According to Tiffany:
Get rid of digital clutter. Digital clutter adds to mental clutter, adding to more unhealthy habits and down-spiraling worries.
List of things you can do to help alleviate distress:
1.) Unsubscribe from unimportant news.
2.) Take charge of your inbox.
3.) Organize and declutter your box.
4.) Go through your apps and uninstall the ones you don't use.
5.) Delete your downloads.
6.) Turn off distracting notifications.
7.) Take a look at your web browsers. Remove unimportant data. Remove plugins or extensions. Clear cache.
8.) Limit your screen time.
A Book in Time's Commentary:
With working remotely being in greater proportions now than ever before, sometimes it is difficult to break away from digital devices, as they are increasingly a part of our daily lifestyles. The content that third parties are inundating us with is frustrating and unneeded stimuli, which can impact your health, decrease productivity and even put your personal information at risk. According to zebra.com, "On average, workers spend forty-five minutes a day searching through digital information that they need to do their jobs." This can be just as anxiety-inducing as regular clutter.
Some negative effects of digital stimuli include:
- slows down devices
- heightens stress levels
- increases cybersecurity risks
- impacts the environment
- lowers productivity
Therefore, by organizing your digital space and eliminating what is unnecessary, you may reverse any of the negative effects mentioned above.
Thezebra.com shares seven tips for keeping your devices organized:
1.) If you don't use it, delete it.
2.) Rename documents to make them easy to find.
3.) Remove multiple versions of the same document.
4.) Clean out your archive of unneeded documents and files regularly.
5.) Be strategic about browser bookmarks.
6.) Put all documents and files in well-named folders.
7.) Download helpful apps or tools to organize.
And as much as possible, break away or even shut down electronic devices when you can. Give your eyes, hands, and mind time to be free of electronic activity. Always be aware of the example you are setting for children regarding time on electronics. Sometimes this is extremely difficult if your career involves a considerable amount of laptop or phone time.
Remember to "get moving." It is easy to get tied into a project on the computer only to realize a few hours have passed. Stand up, move around, stretch your muscles, and get your blood circulating.
"You're only as young as your spine is flexible."
"Even if you don't have time for a big workout, stretching in the morning and night really changes your body."
More and more people are displaying side effects from using technology.

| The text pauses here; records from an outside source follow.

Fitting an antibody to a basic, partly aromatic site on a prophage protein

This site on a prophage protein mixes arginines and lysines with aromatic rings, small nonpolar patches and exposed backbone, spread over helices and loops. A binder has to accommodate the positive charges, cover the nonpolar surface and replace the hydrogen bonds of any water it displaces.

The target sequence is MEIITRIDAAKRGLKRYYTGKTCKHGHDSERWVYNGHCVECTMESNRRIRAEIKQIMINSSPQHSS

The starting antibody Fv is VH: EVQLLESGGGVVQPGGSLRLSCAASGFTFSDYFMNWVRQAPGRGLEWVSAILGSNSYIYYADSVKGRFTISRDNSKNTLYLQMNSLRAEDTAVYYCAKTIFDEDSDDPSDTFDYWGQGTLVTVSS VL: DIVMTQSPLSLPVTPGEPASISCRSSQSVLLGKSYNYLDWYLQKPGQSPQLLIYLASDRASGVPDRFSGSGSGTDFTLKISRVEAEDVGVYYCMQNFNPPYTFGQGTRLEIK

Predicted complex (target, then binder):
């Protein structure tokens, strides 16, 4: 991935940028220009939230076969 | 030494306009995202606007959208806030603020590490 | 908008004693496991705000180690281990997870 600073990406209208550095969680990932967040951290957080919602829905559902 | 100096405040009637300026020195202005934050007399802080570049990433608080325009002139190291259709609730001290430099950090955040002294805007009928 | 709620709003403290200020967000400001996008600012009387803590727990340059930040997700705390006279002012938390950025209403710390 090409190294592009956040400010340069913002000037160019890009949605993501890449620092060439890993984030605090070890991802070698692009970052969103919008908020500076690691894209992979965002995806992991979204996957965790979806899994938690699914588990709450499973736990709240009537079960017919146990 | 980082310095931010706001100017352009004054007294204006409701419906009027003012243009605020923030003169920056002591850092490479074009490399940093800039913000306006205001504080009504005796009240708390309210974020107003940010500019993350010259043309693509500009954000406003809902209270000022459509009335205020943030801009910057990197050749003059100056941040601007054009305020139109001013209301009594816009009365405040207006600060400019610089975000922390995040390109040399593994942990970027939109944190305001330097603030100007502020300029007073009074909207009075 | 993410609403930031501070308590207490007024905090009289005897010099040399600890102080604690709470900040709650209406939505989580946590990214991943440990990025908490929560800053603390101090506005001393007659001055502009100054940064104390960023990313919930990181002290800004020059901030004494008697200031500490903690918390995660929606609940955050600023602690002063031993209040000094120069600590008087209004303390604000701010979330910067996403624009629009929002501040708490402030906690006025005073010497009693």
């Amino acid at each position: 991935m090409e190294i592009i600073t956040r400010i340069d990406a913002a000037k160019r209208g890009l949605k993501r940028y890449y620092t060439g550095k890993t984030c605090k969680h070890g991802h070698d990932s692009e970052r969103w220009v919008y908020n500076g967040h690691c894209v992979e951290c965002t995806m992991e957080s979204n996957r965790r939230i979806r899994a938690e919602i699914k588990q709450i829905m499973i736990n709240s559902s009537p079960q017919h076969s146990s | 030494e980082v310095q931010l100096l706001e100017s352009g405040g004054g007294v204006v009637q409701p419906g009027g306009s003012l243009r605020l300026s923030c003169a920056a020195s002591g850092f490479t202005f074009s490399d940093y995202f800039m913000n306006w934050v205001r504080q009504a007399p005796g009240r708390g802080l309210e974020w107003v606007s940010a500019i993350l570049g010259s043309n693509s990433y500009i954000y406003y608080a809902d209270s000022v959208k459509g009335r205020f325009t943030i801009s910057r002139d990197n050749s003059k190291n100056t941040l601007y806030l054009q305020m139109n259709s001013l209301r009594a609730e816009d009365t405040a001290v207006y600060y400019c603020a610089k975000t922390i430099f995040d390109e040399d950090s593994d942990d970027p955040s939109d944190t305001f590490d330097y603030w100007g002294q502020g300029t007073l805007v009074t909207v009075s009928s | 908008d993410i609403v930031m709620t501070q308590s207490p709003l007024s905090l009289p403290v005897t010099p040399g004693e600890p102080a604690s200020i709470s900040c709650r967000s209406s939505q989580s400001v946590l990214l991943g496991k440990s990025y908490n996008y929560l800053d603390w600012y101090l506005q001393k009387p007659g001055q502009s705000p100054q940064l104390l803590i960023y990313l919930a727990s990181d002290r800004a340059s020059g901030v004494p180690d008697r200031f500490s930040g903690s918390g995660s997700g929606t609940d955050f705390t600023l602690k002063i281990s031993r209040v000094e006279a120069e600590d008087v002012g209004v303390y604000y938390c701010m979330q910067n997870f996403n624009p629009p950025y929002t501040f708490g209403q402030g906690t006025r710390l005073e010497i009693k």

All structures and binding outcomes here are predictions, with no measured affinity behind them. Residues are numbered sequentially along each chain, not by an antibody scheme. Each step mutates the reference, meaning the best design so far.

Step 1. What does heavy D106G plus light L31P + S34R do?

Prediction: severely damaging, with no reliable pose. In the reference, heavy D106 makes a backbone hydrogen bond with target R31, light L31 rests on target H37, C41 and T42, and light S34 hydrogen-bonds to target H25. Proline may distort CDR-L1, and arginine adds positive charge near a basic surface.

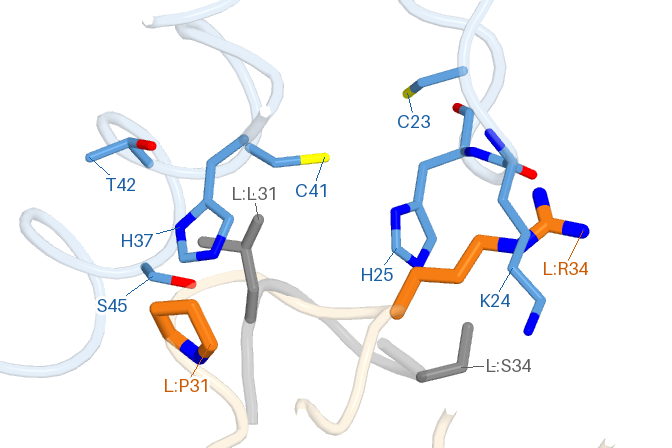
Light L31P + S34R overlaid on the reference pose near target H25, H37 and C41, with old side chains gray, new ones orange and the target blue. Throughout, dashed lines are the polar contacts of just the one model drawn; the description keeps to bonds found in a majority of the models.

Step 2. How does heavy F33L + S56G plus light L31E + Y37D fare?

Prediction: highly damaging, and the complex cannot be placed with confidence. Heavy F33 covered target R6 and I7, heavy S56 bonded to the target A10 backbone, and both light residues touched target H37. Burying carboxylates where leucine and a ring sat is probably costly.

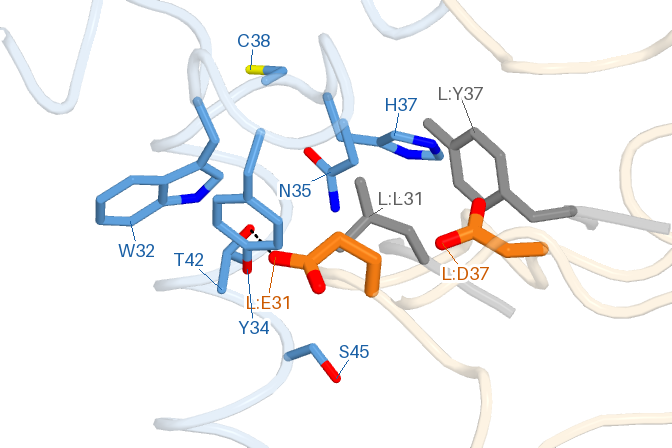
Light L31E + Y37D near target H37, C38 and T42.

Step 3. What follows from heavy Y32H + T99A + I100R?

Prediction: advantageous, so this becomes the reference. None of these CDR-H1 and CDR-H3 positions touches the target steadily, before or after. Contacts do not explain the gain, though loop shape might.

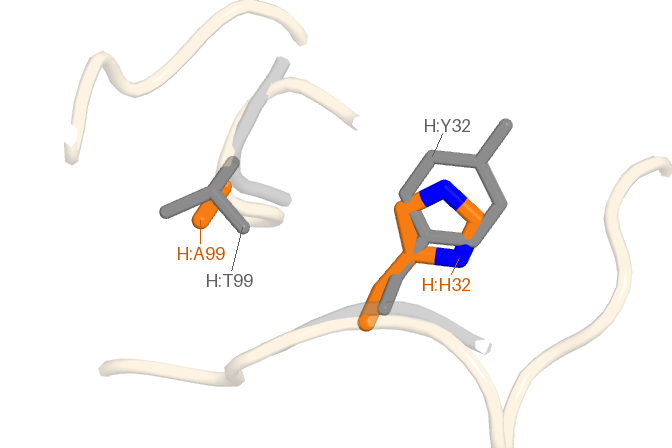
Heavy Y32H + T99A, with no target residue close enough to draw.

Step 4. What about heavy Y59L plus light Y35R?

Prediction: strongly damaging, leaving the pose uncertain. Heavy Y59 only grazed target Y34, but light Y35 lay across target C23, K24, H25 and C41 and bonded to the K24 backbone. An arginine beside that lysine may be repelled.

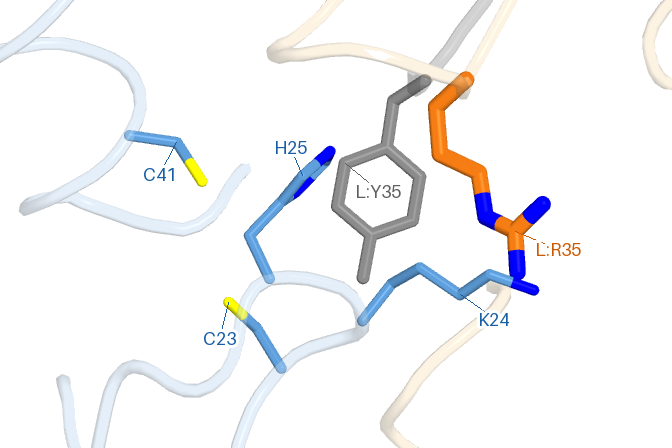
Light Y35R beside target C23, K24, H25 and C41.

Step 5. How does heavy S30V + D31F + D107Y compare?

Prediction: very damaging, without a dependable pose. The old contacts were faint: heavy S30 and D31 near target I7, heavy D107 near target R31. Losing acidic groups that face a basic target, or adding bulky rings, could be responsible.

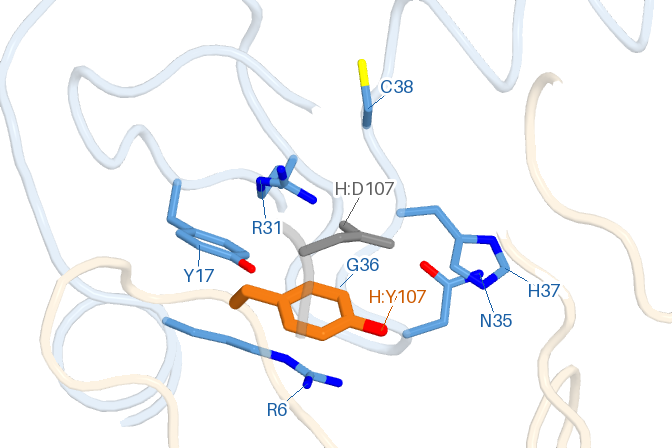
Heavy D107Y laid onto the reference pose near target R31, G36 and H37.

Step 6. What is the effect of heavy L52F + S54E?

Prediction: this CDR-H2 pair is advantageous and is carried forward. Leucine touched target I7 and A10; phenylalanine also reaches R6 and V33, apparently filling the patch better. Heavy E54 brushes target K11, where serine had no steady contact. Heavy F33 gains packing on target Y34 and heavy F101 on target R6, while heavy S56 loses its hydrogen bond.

Two of the negative outcomes are repetitive motion and poor posture. According to health.harvard.edu, " The repetitive motions of texting and typing can lead to general hand pain from underlying osteoarthritis." It doesn't necessarily cause osteoarthritis, but it may increase the symptoms. A condition called De Quervain's tenosynovitis may occur, which is a strain from overusing the thumbs from texting. These tendons and pulleys can become inflamed, increasing the risk of a trigger finger (stenosing tenosynovitis). The symptoms include pain and a thumb or other finger popping as it locks up. And you may lose the ability to flex the finger normally, especially the thumb, due to the severe inflammation.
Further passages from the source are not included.